-- Material provided follows --

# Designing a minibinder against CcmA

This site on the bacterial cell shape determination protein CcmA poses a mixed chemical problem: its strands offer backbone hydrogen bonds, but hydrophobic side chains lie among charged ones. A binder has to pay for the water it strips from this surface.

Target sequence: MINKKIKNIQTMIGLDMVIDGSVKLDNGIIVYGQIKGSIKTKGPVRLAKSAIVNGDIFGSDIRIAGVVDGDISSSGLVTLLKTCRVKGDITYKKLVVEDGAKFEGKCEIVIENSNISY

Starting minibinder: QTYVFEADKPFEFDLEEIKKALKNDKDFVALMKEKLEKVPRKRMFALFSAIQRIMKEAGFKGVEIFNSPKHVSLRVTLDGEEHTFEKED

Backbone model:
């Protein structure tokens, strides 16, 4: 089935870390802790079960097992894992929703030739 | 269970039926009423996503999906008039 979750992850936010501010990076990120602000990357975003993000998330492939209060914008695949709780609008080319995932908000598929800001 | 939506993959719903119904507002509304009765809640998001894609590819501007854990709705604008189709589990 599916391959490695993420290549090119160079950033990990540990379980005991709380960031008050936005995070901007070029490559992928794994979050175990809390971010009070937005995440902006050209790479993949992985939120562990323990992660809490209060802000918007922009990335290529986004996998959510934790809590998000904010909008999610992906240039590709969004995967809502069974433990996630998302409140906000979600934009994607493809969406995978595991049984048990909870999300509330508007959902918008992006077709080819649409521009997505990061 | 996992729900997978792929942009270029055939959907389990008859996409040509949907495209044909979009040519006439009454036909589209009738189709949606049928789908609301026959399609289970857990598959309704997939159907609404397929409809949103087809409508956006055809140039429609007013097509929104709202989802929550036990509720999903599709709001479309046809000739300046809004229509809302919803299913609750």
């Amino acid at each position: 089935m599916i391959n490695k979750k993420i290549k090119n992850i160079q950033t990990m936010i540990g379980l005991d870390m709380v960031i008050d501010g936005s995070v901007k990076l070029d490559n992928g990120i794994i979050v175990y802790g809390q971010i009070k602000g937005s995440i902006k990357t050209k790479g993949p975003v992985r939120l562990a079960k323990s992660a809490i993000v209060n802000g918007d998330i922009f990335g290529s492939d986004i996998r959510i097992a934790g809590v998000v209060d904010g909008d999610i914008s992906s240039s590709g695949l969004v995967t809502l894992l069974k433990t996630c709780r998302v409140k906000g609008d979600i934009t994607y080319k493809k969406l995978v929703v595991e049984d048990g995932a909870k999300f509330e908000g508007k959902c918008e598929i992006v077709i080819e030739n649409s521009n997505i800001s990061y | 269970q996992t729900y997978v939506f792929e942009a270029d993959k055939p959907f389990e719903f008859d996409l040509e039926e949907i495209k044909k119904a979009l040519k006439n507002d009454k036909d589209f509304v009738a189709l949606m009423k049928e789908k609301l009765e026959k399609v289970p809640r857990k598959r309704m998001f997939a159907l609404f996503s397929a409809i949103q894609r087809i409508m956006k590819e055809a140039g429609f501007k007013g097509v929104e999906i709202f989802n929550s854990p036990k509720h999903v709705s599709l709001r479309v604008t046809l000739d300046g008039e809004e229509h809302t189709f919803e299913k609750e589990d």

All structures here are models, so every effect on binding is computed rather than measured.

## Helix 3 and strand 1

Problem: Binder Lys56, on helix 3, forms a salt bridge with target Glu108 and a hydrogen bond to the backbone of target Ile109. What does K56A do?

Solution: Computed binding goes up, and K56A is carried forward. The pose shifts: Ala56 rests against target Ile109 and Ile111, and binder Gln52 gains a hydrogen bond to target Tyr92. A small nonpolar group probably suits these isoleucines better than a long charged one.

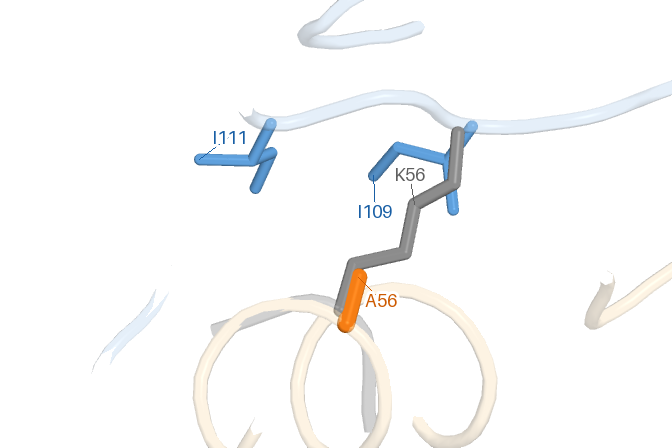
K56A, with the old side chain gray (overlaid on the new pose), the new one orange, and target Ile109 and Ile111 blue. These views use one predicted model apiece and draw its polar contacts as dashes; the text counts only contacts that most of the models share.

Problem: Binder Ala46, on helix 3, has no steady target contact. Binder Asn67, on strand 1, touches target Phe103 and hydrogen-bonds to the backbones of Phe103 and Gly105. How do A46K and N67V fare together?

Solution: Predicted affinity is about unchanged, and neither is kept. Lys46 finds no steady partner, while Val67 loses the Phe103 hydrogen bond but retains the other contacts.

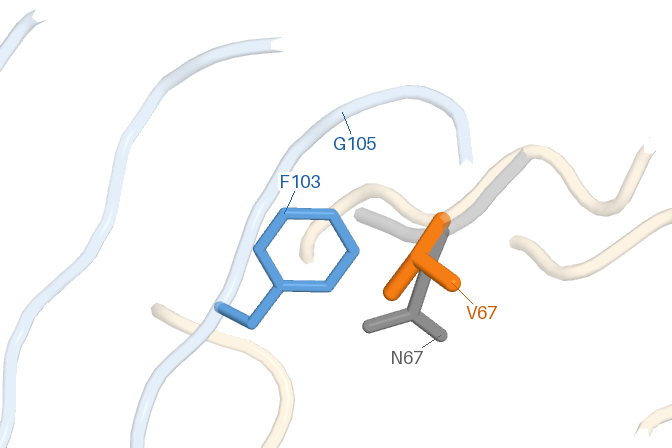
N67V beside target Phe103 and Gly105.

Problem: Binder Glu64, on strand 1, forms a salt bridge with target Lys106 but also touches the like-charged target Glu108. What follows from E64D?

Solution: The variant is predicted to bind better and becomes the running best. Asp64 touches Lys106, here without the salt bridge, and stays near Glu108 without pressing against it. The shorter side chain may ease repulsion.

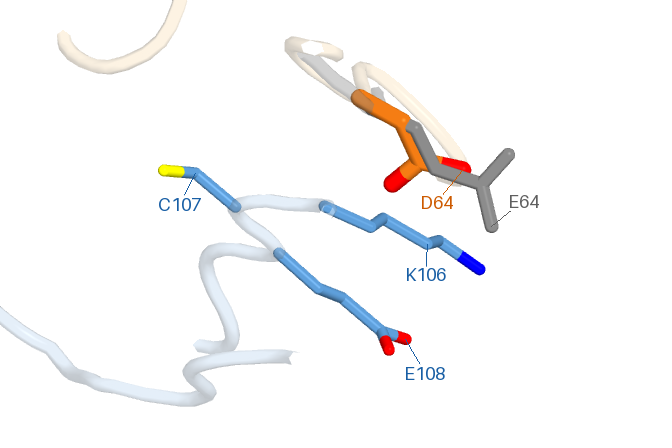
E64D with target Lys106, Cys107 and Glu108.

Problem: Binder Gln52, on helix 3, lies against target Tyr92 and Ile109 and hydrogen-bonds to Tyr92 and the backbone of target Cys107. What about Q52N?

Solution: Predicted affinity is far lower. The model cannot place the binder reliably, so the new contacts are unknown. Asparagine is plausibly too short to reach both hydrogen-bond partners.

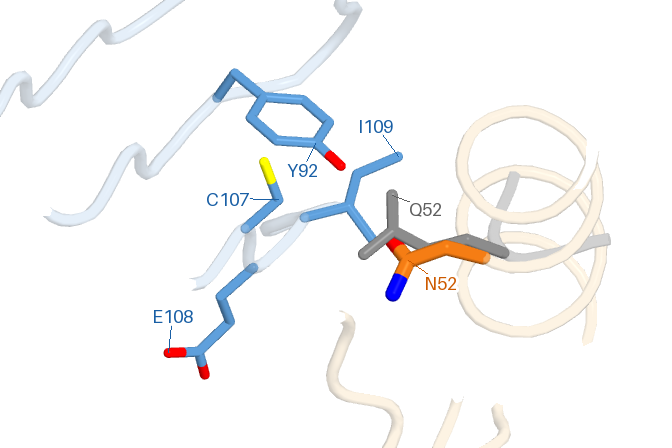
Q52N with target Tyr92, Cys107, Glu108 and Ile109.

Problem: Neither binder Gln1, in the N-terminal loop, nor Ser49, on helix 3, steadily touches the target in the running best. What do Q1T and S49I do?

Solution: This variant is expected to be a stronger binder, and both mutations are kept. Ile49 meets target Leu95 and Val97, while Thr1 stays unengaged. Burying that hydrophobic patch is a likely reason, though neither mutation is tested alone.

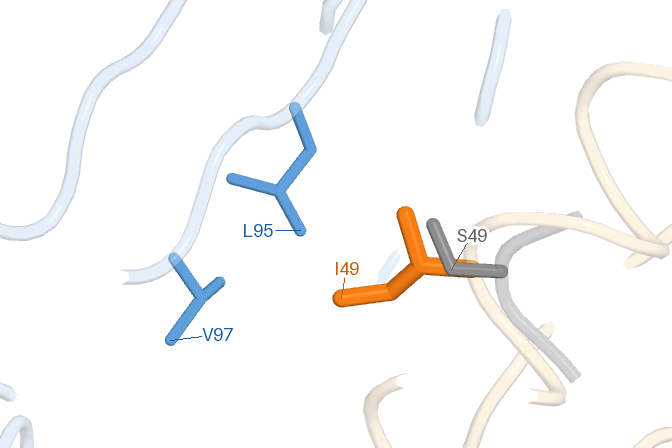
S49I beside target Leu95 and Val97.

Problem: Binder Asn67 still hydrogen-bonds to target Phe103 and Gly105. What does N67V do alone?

-- Material provided concluded --

> Assignment
Within the data above, the span starting at the line containing "acid at each" and ending at the line containing "## Helix 3 and strand 1" is to be retyped exactly, with no other lines.

> Result for this task
């Amino acid at each position: 089935m599916i391959n490695k979750k993420i290549k090119n992850i160079q950033t990990m936010i540990g379980l005991d870390m709380v960031i008050d501010g936005s995070v901007k990076l070029d490559n992928g990120i794994i979050v175990y802790g809390q971010i009070k602000g937005s995440i902006k990357t050209k790479g993949p975003v992985r939120l562990a079960k323990s992660a809490i993000v209060n802000g918007d998330i922009f990335g290529s492939d986004i996998r959510i097992a934790g809590v998000v209060d904010g909008d999610i914008s992906s240039s590709g695949l969004v995967t809502l894992l069974k433990t996630c709780r998302v409140k906000g609008d979600i934009t994607y080319k493809k969406l995978v929703v595991e049984d048990g995932a909870k999300f509330e908000g508007k959902c918008e598929i992006v077709i080819e030739n649409s521009n997505i800001s990061y | 269970q996992t729900y997978v939506f792929e942009a270029d993959k055939p959907f389990e719903f008859d996409l040509e039926e949907i495209k044909k119904a979009l040519k006439n507002d009454k036909d589209f509304v009738a189709l949606m009423k049928e789908k609301l009765e026959k399609v289970p809640r857990k598959r309704m998001f997939a159907l609404f996503s397929a409809i949103q894609r087809i409508m956006k590819e055809a140039g429609f501007k007013g097509v929104e999906i709202f989802n929550s854990p036990k509720h999903v709705s599709l709001r479309v604008t046809l000739d300046g008039e809004e229509h809302t189709f919803e299913k609750e589990d």

All structures here are models, so every effect on binding is computed rather than measured.

## Helix 3 and strand 1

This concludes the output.